Work required. Return each entry below word for word, leaving out any image.

BEGIN

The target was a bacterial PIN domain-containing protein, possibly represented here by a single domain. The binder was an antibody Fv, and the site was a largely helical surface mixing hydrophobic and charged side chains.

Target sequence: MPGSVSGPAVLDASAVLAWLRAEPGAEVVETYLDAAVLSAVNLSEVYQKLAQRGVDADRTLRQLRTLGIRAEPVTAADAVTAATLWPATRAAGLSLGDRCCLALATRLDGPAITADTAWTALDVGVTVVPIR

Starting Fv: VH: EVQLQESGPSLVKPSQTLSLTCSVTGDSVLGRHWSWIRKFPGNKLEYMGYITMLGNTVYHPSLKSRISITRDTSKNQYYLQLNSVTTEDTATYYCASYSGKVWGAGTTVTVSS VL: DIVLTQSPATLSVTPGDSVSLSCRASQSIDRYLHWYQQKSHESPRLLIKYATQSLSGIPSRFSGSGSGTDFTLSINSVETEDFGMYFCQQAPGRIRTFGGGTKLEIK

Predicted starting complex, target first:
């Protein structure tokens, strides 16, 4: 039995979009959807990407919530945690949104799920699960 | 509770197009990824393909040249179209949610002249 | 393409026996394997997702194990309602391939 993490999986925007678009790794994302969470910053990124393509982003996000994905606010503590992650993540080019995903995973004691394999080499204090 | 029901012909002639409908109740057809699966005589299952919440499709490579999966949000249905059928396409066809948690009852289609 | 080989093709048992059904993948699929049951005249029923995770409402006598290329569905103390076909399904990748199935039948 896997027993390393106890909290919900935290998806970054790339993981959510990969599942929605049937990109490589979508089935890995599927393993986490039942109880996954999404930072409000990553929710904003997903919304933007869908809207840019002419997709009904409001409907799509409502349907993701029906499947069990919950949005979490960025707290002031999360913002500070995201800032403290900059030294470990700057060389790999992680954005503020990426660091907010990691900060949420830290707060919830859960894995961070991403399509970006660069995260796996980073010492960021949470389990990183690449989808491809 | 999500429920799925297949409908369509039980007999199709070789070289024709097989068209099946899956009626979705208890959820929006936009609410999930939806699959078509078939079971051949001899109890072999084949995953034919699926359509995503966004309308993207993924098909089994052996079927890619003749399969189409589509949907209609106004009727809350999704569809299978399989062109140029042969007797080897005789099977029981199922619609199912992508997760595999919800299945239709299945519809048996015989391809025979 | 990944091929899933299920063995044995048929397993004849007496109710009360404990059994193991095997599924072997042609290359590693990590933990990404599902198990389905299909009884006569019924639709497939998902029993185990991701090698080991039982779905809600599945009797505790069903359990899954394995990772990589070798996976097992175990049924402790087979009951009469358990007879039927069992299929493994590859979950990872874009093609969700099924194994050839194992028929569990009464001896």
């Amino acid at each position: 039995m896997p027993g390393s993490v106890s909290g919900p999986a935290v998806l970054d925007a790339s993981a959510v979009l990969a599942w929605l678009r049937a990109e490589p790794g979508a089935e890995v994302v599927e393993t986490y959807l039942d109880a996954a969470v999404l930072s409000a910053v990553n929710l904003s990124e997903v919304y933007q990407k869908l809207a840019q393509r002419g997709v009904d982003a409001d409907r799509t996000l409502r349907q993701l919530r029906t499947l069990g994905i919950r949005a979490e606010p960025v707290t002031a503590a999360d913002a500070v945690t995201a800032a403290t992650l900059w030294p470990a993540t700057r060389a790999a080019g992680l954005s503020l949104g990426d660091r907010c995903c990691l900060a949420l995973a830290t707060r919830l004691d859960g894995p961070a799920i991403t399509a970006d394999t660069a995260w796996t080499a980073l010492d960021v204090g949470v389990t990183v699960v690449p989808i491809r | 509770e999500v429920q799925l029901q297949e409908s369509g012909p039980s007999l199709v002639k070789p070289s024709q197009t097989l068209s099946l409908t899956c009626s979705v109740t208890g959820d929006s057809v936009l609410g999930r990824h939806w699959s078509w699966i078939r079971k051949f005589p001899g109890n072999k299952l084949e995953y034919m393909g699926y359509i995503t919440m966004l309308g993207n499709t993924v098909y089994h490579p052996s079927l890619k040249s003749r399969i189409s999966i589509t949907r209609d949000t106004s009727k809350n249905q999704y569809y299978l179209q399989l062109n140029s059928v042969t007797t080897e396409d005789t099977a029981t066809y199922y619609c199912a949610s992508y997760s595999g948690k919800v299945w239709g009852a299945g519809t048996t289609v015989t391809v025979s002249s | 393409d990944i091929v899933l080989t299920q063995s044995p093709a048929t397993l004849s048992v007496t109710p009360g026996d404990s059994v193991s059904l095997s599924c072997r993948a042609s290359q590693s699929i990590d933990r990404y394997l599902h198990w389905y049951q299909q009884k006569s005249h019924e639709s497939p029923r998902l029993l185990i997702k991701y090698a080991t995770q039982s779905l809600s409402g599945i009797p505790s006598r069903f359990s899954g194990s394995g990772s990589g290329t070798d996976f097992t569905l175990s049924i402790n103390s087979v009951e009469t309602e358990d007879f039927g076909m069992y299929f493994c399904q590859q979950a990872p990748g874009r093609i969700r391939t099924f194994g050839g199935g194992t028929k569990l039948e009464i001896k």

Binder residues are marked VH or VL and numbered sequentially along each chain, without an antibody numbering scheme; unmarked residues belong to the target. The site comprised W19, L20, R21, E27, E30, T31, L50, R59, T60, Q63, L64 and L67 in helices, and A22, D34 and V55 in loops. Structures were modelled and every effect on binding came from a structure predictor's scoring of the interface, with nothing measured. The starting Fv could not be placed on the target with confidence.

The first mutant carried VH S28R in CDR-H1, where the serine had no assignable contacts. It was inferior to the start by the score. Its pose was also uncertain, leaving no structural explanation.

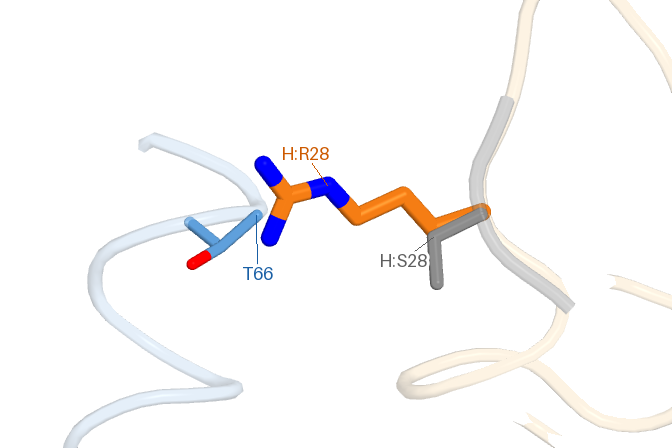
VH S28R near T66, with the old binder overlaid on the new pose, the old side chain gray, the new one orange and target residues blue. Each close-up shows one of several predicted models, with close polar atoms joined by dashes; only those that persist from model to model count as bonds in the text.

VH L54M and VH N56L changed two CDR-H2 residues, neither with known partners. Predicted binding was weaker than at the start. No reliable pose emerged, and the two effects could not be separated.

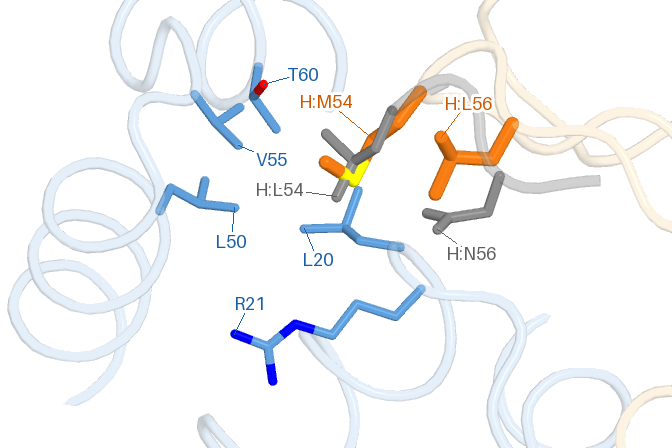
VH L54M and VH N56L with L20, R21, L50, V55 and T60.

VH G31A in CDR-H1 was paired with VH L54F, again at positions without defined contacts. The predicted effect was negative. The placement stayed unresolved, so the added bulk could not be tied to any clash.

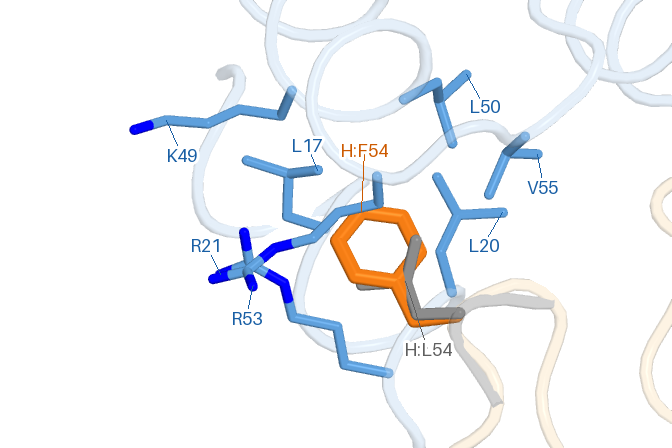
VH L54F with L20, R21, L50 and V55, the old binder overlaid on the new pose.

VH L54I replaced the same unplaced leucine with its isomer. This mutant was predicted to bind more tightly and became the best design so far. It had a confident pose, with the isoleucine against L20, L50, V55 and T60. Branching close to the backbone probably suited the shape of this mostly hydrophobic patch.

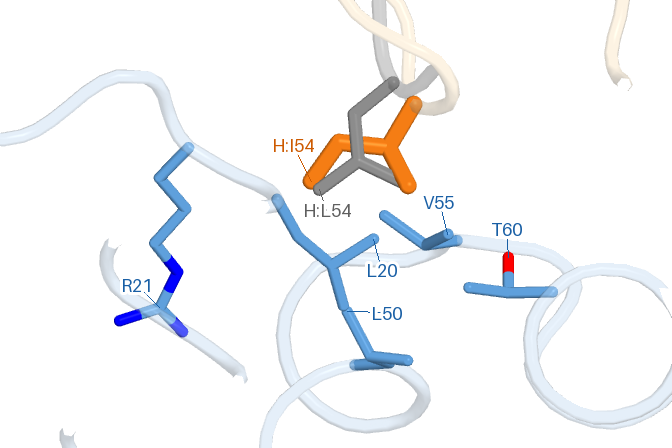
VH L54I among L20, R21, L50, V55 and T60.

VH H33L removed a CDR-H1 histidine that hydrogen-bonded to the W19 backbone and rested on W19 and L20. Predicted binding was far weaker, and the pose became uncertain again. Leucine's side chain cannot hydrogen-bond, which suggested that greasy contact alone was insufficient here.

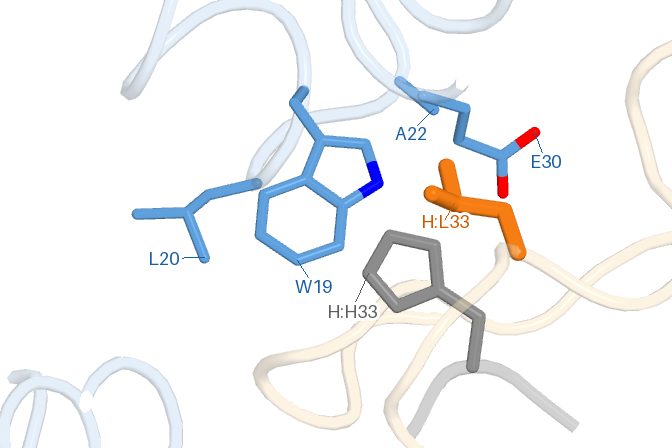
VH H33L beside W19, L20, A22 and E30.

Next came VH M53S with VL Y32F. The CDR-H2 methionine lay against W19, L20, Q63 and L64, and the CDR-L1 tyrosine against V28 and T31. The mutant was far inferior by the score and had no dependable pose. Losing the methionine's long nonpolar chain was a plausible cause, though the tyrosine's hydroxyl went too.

END

Your response.
The target was a bacterial PIN domain-containing protein, possibly represented here by a single domain. The binder was an antibody Fv, and the site was a largely helical surface mixing hydrophobic and charged side chains.

Target sequence: MPGSVSGPAVLDASAVLAWLRAEPGAEVVETYLDAAVLSAVNLSEVYQKLAQRGVDADRTLRQLRTLGIRAEPVTAADAVTAATLWPATRAAGLSLGDRCCLALATRLDGPAITADTAWTALDVGVTVVPIR

Starting Fv: VH: EVQLQESGPSLVKPSQTLSLTCSVTGDSVLGRHWSWIRKFPGNKLEYMGYITMLGNTVYHPSLKSRISITRDTSKNQYYLQLNSVTTEDTATYYCASYSGKVWGAGTTVTVSS VL: DIVLTQSPATLSVTPGDSVSLSCRASQSIDRYLHWYQQKSHESPRLLIKYATQSLSGIPSRFSGSGSGTDFTLSINSVETEDFGMYFCQQAPGRIRTFGGGTKLEIK

Predicted starting complex, target first:
């Protein structure tokens, strides 16, 4: 039995979009959807990407919530945690949104799920699960 | 509770197009990824393909040249179209949610002249 | 393409026996394997997702194990309602391939 993490999986925007678009790794994302969470910053990124393509982003996000994905606010503590992650993540080019995903995973004691394999080499204090 | 029901012909002639409908109740057809699966005589299952919440499709490579999966949000249905059928396409066809948690009852289609 | 080989093709048992059904993948699929049951005249029923995770409402006598290329569905103390076909399904990748199935039948 896997027993390393106890909290919900935290998806970054790339993981959510990969599942929605049937990109490589979508089935890995599927393993986490039942109880996954999404930072409000990553929710904003997903919304933007869908809207840019002419997709009904409001409907799509409502349907993701029906499947069990919950949005979490960025707290002031999360913002500070995201800032403290900059030294470990700057060389790999992680954005503020990426660091907010990691900060949420830290707060919830859960894995961070991403399509970006660069995260796996980073010492960021949470389990990183690449989808491809 | 999500429920799925297949409908369509039980007999199709070789070289024709097989068209099946899956009626979705208890959820929006936009609410999930939806699959078509078939079971051949001899109890072999084949995953034919699926359509995503966004309308993207993924098909089994052996079927890619003749399969189409589509949907209609106004009727809350999704569809299978399989062109140029042969007797080897005789099977029981199922619609199912992508997760595999919800299945239709299945519809048996015989391809025979 | 990944091929899933299920063995044995048929397993004849007496109710009360404990059994193991095997599924072997042609290359590693990590933990990404599902198990389905299909009884006569019924639709497939998902029993185990991701090698080991039982779905809600599945009797505790069903359990899954394995990772990589070798996976097992175990049924402790087979009951009469358990007879039927069992299929493994590859979950990872874009093609969700099924194994050839194992028929569990009464001896």
């Amino acid at each position: 039995m896997p027993g390393s993490v106890s909290g919900p999986a935290v998806l970054d925007a790339s993981a959510v979009l990969a599942w929605l678009r049937a990109e490589p790794g979508a089935e890995v994302v599927e393993t986490y959807l039942d109880a996954a969470v999404l930072s409000a910053v990553n929710l904003s990124e997903v919304y933007q990407k869908l809207a840019q393509r002419g997709v009904d982003a409001d409907r799509t996000l409502r349907q993701l919530r029906t499947l069990g994905i919950r949005a979490e606010p960025v707290t002031a503590a999360d913002a500070v945690t995201a800032a403290t992650l900059w030294p470990a993540t700057r060389a790999a080019g992680l954005s503020l949104g990426d660091r907010c995903c990691l900060a949420l995973a830290t707060r919830l004691d859960g894995p961070a799920i991403t399509a970006d394999t660069a995260w796996t080499a980073l010492d960021v204090g949470v389990t990183v699960v690449p989808i491809r | 509770e999500v429920q799925l029901q297949e409908s369509g012909p039980s007999l199709v002639k070789p070289s024709q197009t097989l068209s099946l409908t899956c009626s979705v109740t208890g959820d929006s057809v936009l609410g999930r990824h939806w699959s078509w699966i078939r079971k051949f005589p001899g109890n072999k299952l084949e995953y034919m393909g699926y359509i995503t919440m966004l309308g993207n499709t993924v098909y089994h490579p052996s079927l890619k040249s003749r399969i189409s999966i589509t949907r209609d949000t106004s009727k809350n249905q999704y569809y299978l179209q399989l062109n140029s059928v042969t007797t080897e396409d005789t099977a029981t066809y199922y619609c199912a949610s992508y997760s595999g948690k919800v299945w239709g009852a299945g519809t048996t289609v015989t391809v025979s002249s | 393409d990944i091929v899933l080989t299920q063995s044995p093709a048929t397993l004849s048992v007496t109710p009360g026996d404990s059994v193991s059904l095997s599924c072997r993948a042609s290359q590693s699929i990590d933990r990404y394997l599902h198990w389905y049951q299909q009884k006569s005249h019924e639709s497939p029923r998902l029993l185990i997702k991701y090698a080991t995770q039982s779905l809600s409402g599945i009797p505790s006598r069903f359990s899954g194990s394995g990772s990589g290329t070798d996976f097992t569905l175990s049924i402790n103390s087979v009951e009469t309602e358990d007879f039927g076909m069992y299929f493994c399904q590859q979950a990872p990748g874009r093609i969700r391939t099924f194994g050839g199935g194992t028929k569990l039948e009464i001896k």

Binder residues are marked VH or VL and numbered sequentially along each chain, without an antibody numbering scheme; unmarked residues belong to the target. The site comprised W19, L20, R21, E27, E30, T31, L50, R59, T60, Q63, L64 and L67 in helices, and A22, D34 and V55 in loops. Structures were modelled and every effect on binding came from a structure predictor's scoring of the interface, with nothing measured. The starting Fv could not be placed on the target with confidence.

The first mutant carried VH S28R in CDR-H1, where the serine had no assignable contacts. It was inferior to the start by the score. Its pose was also uncertain, leaving no structural explanation.

VH S28R near T66, with the old binder overlaid on the new pose, the old side chain gray, the new one orange and target residues blue. Each close-up shows one of several predicted models, with close polar atoms joined by dashes; only those that persist from model to model count as bonds in the text.

VH L54M and VH N56L changed two CDR-H2 residues, neither with known partners. Predicted binding was weaker than at the start. No reliable pose emerged, and the two effects could not be separated.

VH L54M and VH N56L with L20, R21, L50, V55 and T60.

VH G31A in CDR-H1 was paired with VH L54F, again at positions without defined contacts. The predicted effect was negative. The placement stayed unresolved, so the added bulk could not be tied to any clash.

VH L54F with L20, R21, L50 and V55, the old binder overlaid on the new pose.

VH L54I replaced the same unplaced leucine with its isomer. This mutant was predicted to bind more tightly and became the best design so far. It had a confident pose, with the isoleucine against L20, L50, V55 and T60. Branching close to the backbone probably suited the shape of this mostly hydrophobic patch.

VH L54I among L20, R21, L50, V55 and T60.

VH H33L removed a CDR-H1 histidine that hydrogen-bonded to the W19 backbone and rested on W19 and L20. Predicted binding was far weaker, and the pose became uncertain again. Leucine's side chain cannot hydrogen-bond, which suggested that greasy contact alone was insufficient here.

VH H33L beside W19, L20, A22 and E30.

Next came VH M53S with VL Y32F. The CDR-H2 methionine lay against W19, L20, Q63 and L64, and the CDR-L1 tyrosine against V28 and T31. The mutant was far inferior by the score and had no dependable pose. Losing the methionine's long nonpolar chain was a plausible cause, though the tyrosine's hydroxyl went too.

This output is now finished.